_Data supplied:_
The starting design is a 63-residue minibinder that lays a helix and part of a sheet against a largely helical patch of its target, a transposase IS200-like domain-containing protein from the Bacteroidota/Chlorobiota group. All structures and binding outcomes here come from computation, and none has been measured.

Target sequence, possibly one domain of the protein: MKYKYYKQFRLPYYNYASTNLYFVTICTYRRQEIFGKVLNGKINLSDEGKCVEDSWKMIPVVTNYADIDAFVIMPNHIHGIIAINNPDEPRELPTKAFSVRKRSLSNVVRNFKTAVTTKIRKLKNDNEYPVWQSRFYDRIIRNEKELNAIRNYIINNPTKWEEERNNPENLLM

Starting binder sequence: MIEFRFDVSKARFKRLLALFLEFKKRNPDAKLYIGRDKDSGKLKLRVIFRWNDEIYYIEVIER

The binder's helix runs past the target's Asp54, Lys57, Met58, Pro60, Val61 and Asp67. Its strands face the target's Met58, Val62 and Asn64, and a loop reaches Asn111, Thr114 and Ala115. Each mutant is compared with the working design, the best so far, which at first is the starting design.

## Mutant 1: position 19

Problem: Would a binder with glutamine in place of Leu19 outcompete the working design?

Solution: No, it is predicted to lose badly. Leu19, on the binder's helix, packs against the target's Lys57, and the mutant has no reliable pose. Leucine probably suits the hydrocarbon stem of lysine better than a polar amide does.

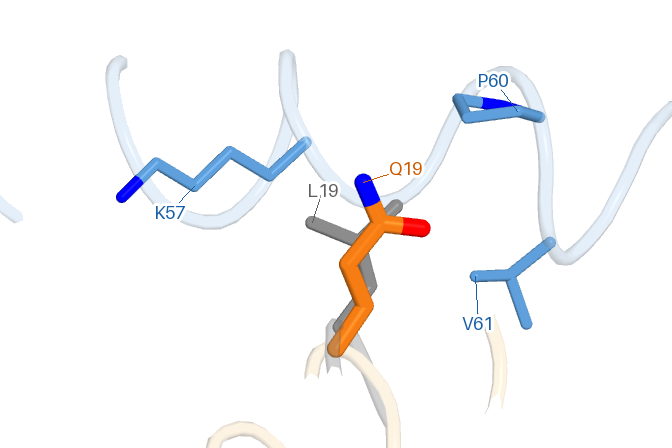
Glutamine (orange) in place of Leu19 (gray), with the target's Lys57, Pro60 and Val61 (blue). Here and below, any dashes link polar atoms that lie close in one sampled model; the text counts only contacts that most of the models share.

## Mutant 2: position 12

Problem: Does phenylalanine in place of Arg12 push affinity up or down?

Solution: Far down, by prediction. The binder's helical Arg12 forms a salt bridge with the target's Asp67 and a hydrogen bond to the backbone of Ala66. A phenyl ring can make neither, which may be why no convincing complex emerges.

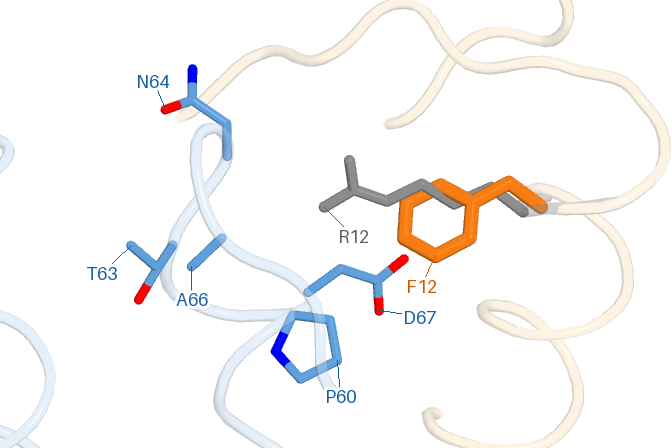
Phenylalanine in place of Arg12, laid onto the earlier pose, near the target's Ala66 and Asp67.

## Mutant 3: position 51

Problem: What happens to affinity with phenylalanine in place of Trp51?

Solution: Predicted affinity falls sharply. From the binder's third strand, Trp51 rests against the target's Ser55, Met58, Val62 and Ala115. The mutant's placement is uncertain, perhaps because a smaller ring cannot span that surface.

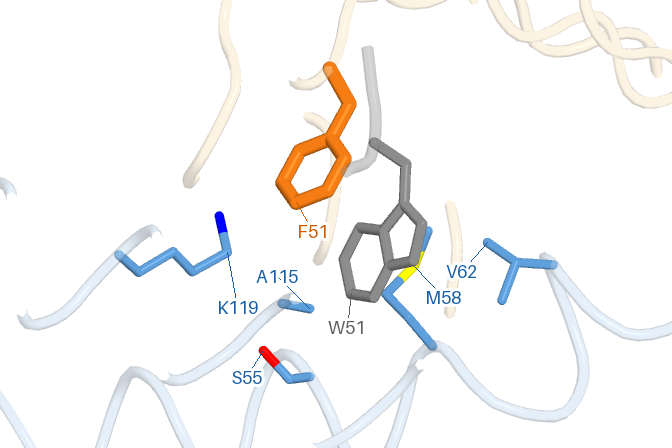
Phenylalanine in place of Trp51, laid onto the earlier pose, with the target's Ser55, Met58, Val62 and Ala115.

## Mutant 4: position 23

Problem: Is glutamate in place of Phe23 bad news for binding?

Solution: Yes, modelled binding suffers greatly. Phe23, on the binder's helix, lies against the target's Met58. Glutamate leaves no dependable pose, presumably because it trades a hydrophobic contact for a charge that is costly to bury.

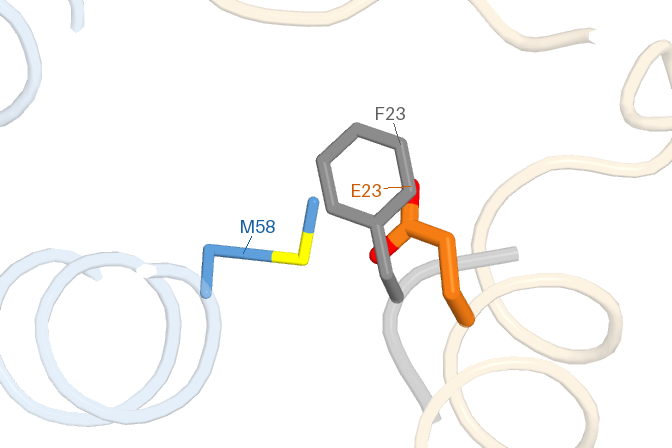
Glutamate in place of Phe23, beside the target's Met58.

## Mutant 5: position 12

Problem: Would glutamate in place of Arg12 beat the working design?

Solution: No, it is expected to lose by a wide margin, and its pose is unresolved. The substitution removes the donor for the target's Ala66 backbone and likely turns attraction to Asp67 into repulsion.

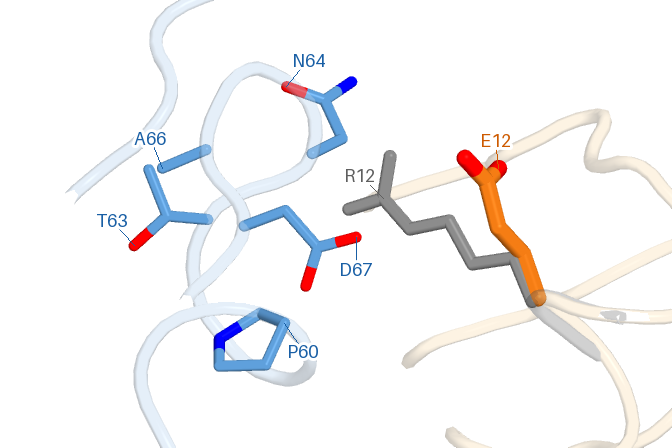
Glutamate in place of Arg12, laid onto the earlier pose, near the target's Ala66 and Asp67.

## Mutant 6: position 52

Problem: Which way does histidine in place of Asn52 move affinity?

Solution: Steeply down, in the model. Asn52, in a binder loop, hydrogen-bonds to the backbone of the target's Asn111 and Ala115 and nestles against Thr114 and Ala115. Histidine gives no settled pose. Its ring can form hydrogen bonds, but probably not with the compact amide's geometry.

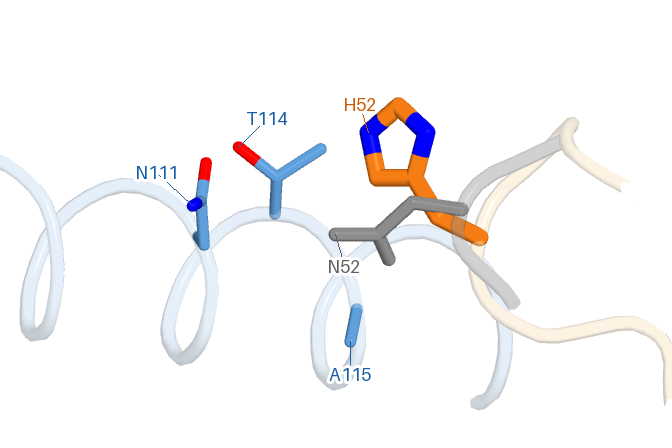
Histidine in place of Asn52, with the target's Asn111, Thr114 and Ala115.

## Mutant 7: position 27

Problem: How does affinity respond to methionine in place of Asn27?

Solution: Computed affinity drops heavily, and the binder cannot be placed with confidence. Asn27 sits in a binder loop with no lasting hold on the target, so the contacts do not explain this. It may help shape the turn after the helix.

_Task goal:_
Could the lines from the top of the material through the line with "## Mutant 2: position 12" be repeated exactly, pictures left out?

_Task result:_
The starting design is a 63-residue minibinder that lays a helix and part of a sheet against a largely helical patch of its target, a transposase IS200-like domain-containing protein from the Bacteroidota/Chlorobiota group. All structures and binding outcomes here come from computation, and none has been measured.

Target sequence, possibly one domain of the protein: MKYKYYKQFRLPYYNYASTNLYFVTICTYRRQEIFGKVLNGKINLSDEGKCVEDSWKMIPVVTNYADIDAFVIMPNHIHGIIAINNPDEPRELPTKAFSVRKRSLSNVVRNFKTAVTTKIRKLKNDNEYPVWQSRFYDRIIRNEKELNAIRNYIINNPTKWEEERNNPENLLM

Starting binder sequence: MIEFRFDVSKARFKRLLALFLEFKKRNPDAKLYIGRDKDSGKLKLRVIFRWNDEIYYIEVIER

The binder's helix runs past the target's Asp54, Lys57, Met58, Pro60, Val61 and Asp67. Its strands face the target's Met58, Val62 and Asn64, and a loop reaches Asn111, Thr114 and Ala115. Each mutant is compared with the working design, the best so far, which at first is the starting design.

## Mutant 1: position 19

Problem: Would a binder with glutamine in place of Leu19 outcompete the working design?

Solution: No, it is predicted to lose badly. Leu19, on the binder's helix, packs against the target's Lys57, and the mutant has no reliable pose. Leucine probably suits the hydrocarbon stem of lysine better than a polar amide does.

Glutamine (orange) in place of Leu19 (gray), with the target's Lys57, Pro60 and Val61 (blue). Here and below, any dashes link polar atoms that lie close in one sampled model; the text counts only contacts that most of the models share.

## Mutant 2: position 12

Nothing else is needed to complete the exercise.